Michael Button, Chair of Take Shelter, says “we are very aware that those who lived through the war will soon no longer be with us. We are looking forward to bringing together the wartime voices from the archives so we can share them with our visitors and encourage them to reflect on what celebration and commemoration meant at the end of the Second World War and what it means to them today.”

VE Day Street Party on St Paul’s Street, Brighton, 1945 (reproduced courtesy of Brighton Museum)
Spectacle Media
Spectacle Media formed the Silwood Community Video Group in 2001 which has since documented over 350 hours of footage on the social and environmental impacts of regeneration on the Silwood Estate, Rotherhithe.

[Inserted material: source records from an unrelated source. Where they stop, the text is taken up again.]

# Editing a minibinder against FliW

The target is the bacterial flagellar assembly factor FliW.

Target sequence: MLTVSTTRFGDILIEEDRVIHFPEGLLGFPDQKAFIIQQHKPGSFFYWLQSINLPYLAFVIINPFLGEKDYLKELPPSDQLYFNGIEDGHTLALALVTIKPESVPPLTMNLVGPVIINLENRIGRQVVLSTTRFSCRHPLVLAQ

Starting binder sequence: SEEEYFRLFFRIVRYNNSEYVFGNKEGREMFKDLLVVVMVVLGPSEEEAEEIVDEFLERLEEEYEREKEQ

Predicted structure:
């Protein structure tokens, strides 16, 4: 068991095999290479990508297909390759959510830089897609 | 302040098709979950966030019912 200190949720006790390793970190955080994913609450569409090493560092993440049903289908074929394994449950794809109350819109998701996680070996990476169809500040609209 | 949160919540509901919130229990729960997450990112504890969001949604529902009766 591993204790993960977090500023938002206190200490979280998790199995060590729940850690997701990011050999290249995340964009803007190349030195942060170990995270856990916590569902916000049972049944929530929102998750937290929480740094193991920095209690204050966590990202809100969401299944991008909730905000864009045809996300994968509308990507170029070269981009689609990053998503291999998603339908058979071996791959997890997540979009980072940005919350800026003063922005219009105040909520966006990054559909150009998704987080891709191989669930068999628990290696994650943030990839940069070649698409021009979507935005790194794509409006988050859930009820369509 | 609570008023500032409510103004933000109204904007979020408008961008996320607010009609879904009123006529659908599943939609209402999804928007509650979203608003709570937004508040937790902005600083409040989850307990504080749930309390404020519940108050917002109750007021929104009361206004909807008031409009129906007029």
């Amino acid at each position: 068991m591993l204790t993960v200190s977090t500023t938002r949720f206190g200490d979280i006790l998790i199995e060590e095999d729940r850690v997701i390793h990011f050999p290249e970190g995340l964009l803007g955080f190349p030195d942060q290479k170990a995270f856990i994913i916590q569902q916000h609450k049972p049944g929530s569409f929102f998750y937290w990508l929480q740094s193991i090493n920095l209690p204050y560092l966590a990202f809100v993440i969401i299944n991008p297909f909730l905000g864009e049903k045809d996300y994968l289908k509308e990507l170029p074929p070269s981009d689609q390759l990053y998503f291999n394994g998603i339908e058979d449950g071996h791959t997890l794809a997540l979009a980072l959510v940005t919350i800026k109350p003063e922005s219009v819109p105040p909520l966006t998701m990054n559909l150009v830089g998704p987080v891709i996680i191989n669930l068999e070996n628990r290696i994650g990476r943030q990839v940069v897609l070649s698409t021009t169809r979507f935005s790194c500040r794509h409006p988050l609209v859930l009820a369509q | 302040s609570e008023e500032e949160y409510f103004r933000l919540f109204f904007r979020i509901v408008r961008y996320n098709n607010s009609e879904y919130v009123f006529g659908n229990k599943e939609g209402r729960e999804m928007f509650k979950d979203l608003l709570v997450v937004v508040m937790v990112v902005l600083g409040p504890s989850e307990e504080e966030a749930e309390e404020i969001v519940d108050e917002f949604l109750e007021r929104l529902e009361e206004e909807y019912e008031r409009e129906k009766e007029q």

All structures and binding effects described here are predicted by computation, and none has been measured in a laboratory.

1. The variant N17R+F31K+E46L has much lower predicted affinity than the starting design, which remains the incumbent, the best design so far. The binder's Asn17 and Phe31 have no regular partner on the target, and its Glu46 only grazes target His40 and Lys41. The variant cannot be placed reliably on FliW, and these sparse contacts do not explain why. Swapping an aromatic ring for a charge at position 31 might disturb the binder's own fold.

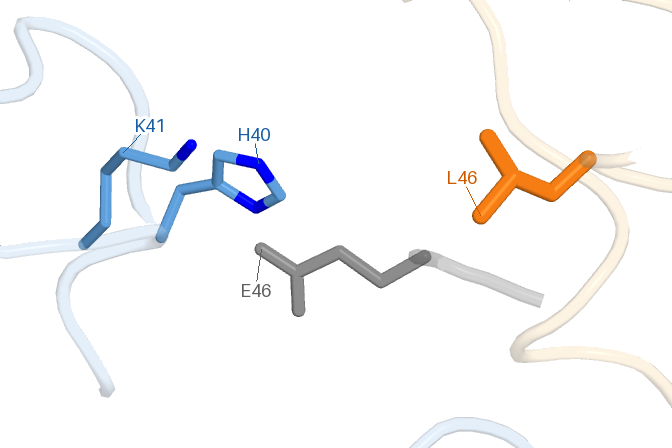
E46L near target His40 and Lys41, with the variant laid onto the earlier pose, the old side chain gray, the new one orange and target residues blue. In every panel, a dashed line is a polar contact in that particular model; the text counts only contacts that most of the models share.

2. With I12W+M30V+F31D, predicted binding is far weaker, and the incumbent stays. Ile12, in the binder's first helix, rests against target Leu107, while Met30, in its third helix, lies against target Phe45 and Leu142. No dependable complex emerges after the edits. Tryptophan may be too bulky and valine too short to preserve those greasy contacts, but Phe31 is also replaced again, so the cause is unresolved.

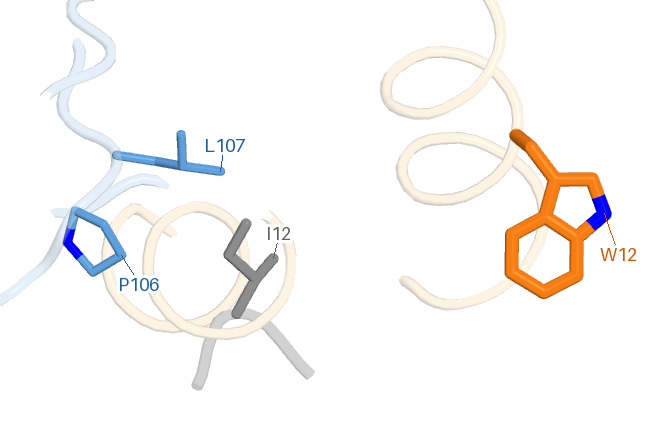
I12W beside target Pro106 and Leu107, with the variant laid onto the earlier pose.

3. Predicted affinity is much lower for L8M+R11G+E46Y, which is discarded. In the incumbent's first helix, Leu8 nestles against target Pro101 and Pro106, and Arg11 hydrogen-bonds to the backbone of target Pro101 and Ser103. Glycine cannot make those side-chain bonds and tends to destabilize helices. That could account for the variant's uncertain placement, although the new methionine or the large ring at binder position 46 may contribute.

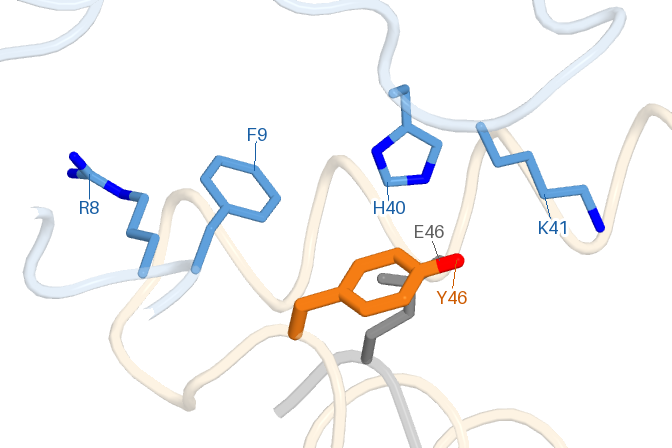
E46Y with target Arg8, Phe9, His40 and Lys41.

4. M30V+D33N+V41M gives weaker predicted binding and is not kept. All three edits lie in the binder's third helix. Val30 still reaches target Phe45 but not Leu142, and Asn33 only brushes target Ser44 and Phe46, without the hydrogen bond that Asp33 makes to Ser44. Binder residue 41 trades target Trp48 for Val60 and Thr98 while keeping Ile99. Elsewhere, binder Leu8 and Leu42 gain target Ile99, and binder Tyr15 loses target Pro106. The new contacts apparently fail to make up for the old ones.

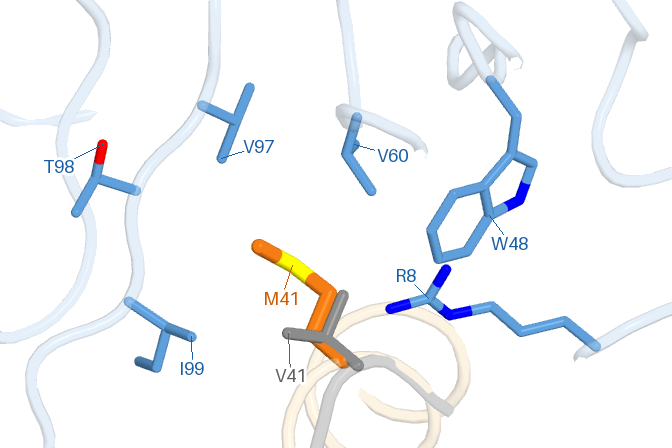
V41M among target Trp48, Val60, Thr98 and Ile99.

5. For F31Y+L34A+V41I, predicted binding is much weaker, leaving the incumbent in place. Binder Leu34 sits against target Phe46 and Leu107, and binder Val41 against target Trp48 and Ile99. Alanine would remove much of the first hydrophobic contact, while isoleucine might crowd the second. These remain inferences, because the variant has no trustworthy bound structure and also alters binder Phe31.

With this grant, Spectacle Media will run collaborative editing and participatory cataloguing sessions for Silwood community members as part of a Participatory Video Archive Workshop. Engaging with the archive, participants will “crowd catalogue,” working together to create multiple access points to the material from a community-centred perspective. Participants will guide the editing process, helping shape a narrative that preserves Silwood’s history and strengthening community cohesion through a “bottom-up” approach. They will also co-create films, using a participatory filmmaking model that emphasises shared responsibility and skills development. Through digital tools for group decision-making, video editing, and storytelling, participants will use video as a medium for advocacy and local history exploration.
Doreen Dower, 40 years secretary of the local tenants and residents association, says: “We need this project, too many people don’t know what happened in the past. After the regeneration there were people left but no community. This project might help bring a divided community together.”